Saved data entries
.....

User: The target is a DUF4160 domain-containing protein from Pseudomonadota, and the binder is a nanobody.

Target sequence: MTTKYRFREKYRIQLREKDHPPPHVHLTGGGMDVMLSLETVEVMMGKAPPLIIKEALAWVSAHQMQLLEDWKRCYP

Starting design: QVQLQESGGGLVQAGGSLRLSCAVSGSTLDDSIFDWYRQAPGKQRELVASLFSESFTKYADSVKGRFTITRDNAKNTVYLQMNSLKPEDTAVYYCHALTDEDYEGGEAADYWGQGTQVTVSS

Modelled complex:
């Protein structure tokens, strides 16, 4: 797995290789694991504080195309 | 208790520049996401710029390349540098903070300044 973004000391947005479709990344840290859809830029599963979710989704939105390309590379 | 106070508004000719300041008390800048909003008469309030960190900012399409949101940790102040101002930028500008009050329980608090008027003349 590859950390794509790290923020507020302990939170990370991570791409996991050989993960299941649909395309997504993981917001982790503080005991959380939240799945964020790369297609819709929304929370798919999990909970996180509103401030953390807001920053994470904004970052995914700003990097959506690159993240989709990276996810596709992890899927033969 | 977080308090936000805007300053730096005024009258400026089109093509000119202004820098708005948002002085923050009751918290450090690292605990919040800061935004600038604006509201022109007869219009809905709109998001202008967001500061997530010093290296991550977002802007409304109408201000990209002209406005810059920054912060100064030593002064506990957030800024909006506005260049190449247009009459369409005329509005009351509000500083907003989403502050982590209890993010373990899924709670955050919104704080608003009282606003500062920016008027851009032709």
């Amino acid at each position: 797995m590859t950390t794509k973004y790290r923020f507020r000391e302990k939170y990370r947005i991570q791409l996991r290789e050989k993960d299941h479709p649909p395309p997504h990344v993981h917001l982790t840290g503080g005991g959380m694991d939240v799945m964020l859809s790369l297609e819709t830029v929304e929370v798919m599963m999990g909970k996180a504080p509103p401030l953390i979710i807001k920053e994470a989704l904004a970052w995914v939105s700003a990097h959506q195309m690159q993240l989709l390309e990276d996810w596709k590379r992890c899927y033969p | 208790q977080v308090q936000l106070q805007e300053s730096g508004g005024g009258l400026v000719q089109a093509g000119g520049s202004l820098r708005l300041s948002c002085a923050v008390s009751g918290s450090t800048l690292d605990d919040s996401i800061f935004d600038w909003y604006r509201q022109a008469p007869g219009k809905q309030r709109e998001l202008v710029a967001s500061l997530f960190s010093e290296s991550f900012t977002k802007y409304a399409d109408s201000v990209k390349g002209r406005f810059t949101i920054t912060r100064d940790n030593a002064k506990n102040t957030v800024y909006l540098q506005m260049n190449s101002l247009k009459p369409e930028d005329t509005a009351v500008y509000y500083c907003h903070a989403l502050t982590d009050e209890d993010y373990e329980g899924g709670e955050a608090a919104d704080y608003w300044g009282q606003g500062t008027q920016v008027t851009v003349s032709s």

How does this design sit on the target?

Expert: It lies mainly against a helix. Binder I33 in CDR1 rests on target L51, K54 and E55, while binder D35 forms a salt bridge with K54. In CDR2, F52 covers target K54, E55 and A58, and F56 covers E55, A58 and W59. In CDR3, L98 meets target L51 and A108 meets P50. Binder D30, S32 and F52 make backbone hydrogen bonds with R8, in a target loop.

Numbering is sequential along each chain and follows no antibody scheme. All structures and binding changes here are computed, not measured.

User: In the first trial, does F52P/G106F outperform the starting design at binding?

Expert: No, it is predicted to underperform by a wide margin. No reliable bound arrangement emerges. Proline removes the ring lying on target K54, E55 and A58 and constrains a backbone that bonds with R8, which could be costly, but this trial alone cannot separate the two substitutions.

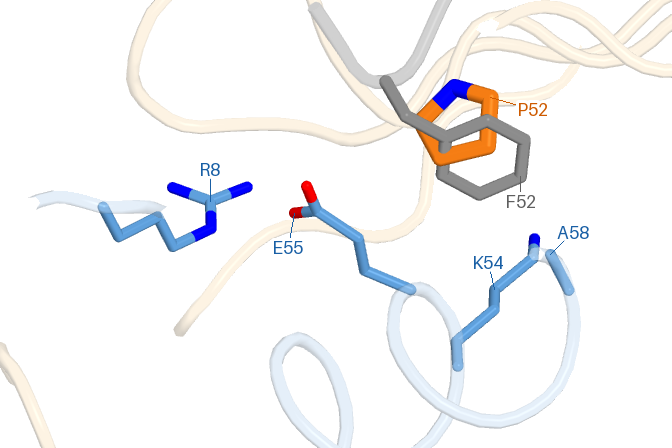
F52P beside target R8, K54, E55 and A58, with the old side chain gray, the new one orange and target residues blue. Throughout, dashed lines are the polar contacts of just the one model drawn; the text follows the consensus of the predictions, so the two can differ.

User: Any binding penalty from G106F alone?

.....

#### Activity:
Every line in the records above that holds "with" counts once; state the total and nothing else.

#### Solution to this problem:
3